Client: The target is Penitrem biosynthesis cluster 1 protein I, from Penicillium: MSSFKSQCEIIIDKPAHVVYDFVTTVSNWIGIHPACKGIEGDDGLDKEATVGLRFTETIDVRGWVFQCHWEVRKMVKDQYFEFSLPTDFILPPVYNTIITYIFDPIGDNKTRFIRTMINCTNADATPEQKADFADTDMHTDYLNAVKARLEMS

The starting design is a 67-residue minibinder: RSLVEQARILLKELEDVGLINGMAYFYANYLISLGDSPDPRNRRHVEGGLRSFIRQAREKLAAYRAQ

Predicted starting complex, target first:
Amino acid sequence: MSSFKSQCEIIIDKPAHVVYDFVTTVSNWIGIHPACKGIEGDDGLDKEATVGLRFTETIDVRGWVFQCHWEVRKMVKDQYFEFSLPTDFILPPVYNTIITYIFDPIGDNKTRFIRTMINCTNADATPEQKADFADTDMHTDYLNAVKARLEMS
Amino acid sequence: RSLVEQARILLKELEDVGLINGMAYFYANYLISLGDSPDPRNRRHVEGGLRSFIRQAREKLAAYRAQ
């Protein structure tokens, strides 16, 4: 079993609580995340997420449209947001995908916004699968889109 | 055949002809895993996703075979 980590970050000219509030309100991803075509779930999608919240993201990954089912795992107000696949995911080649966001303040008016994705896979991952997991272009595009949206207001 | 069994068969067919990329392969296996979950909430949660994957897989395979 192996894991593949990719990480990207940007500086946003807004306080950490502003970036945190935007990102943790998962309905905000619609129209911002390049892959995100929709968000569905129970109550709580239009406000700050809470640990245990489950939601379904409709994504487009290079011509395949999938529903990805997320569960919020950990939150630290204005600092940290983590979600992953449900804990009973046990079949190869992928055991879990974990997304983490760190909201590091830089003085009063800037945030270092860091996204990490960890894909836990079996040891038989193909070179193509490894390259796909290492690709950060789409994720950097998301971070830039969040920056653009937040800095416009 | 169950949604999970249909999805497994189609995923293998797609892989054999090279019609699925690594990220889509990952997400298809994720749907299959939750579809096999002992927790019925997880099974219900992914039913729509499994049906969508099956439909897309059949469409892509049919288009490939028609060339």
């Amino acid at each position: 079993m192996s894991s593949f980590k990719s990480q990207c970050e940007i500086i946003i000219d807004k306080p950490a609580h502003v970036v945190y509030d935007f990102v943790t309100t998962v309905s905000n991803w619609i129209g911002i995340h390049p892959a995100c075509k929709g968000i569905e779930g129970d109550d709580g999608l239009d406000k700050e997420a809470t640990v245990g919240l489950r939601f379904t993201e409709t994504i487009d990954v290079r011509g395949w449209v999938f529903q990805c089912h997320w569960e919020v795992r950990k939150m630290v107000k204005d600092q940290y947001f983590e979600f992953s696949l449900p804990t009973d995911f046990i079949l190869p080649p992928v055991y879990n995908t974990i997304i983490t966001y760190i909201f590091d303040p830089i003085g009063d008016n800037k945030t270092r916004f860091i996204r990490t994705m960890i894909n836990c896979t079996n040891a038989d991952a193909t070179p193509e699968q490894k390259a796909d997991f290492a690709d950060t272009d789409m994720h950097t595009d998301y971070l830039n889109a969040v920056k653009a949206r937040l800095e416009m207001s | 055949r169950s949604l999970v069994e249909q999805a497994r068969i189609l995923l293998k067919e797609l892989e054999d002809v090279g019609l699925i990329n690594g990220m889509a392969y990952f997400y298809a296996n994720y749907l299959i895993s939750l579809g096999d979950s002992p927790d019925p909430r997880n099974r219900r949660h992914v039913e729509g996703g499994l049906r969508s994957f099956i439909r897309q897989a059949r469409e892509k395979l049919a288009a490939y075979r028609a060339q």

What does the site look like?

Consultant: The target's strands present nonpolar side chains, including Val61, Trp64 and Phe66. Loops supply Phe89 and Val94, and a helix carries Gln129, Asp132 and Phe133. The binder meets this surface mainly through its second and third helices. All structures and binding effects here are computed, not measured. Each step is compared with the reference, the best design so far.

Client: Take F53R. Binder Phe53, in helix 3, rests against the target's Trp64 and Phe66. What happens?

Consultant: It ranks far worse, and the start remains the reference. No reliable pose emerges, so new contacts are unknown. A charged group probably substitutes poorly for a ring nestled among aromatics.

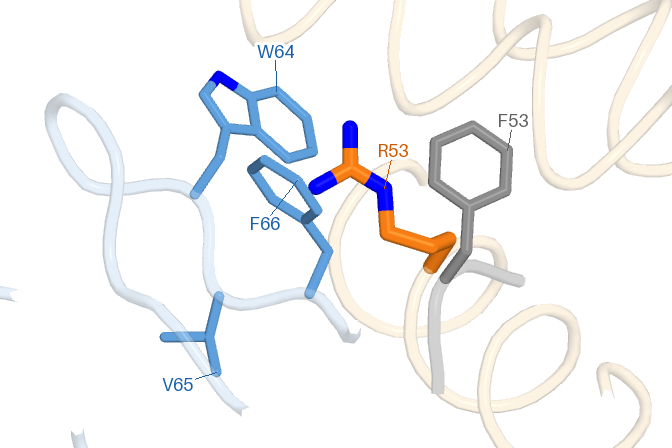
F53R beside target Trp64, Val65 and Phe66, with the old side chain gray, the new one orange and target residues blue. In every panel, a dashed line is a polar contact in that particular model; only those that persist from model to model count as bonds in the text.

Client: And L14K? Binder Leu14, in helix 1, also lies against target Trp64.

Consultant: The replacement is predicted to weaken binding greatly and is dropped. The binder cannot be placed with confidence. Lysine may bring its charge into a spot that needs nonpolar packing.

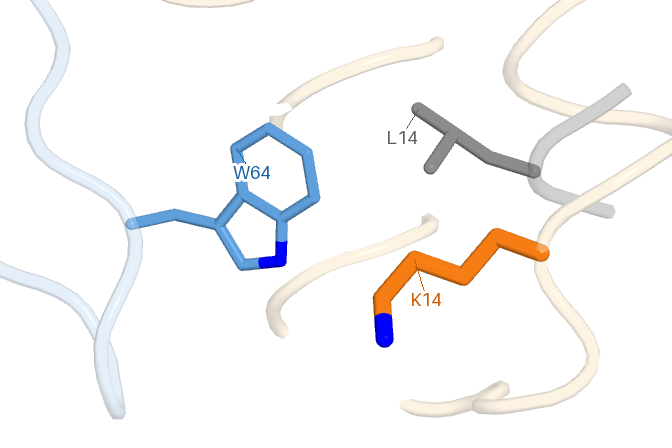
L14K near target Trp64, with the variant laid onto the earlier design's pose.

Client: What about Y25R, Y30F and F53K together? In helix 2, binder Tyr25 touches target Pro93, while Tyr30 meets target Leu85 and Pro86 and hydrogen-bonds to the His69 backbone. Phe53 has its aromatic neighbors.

--------------------------------

**Work instructions**
The lines to retype run from the start of the entries through the line containing "structure tokens, strides"; reproduce them exactly and add nothing.

**Result of this task**
Client: The target is Penitrem biosynthesis cluster 1 protein I, from Penicillium: MSSFKSQCEIIIDKPAHVVYDFVTTVSNWIGIHPACKGIEGDDGLDKEATVGLRFTETIDVRGWVFQCHWEVRKMVKDQYFEFSLPTDFILPPVYNTIITYIFDPIGDNKTRFIRTMINCTNADATPEQKADFADTDMHTDYLNAVKARLEMS

The starting design is a 67-residue minibinder: RSLVEQARILLKELEDVGLINGMAYFYANYLISLGDSPDPRNRRHVEGGLRSFIRQAREKLAAYRAQ

Predicted starting complex, target first:
Amino acid sequence: MSSFKSQCEIIIDKPAHVVYDFVTTVSNWIGIHPACKGIEGDDGLDKEATVGLRFTETIDVRGWVFQCHWEVRKMVKDQYFEFSLPTDFILPPVYNTIITYIFDPIGDNKTRFIRTMINCTNADATPEQKADFADTDMHTDYLNAVKARLEMS
Amino acid sequence: RSLVEQARILLKELEDVGLINGMAYFYANYLISLGDSPDPRNRRHVEGGLRSFIRQAREKLAAYRAQ
């Protein structure tokens, strides 16, 4: 079993609580995340997420449209947001995908916004699968889109 | 055949002809895993996703075979 980590970050000219509030309100991803075509779930999608919240993201990954089912795992107000696949995911080649966001303040008016994705896979991952997991272009595009949206207001 | 069994068969067919990329392969296996979950909430949660994957897989395979 192996894991593949990719990480990207940007500086946003807004306080950490502003970036945190935007990102943790998962309905905000619609129209911002390049892959995100929709968000569905129970109550709580239009406000700050809470640990245990489950939601379904409709994504487009290079011509395949999938529903990805997320569960919020950990939150630290204005600092940290983590979600992953449900804990009973046990079949190869992928055991879990974990997304983490760190909201590091830089003085009063800037945030270092860091996204990490960890894909836990079996040891038989193909070179193509490894390259796909290492690709950060789409994720950097998301971070830039969040920056653009937040800095416009 | 169950949604999970249909999805497994189609995923293998797609892989054999090279019609699925690594990220889509990952997400298809994720749907299959939750579809096999002992927790019925997880099974219900992914039913729509499994049906969508099956439909897309059949469409892509049919288009490939028609060339």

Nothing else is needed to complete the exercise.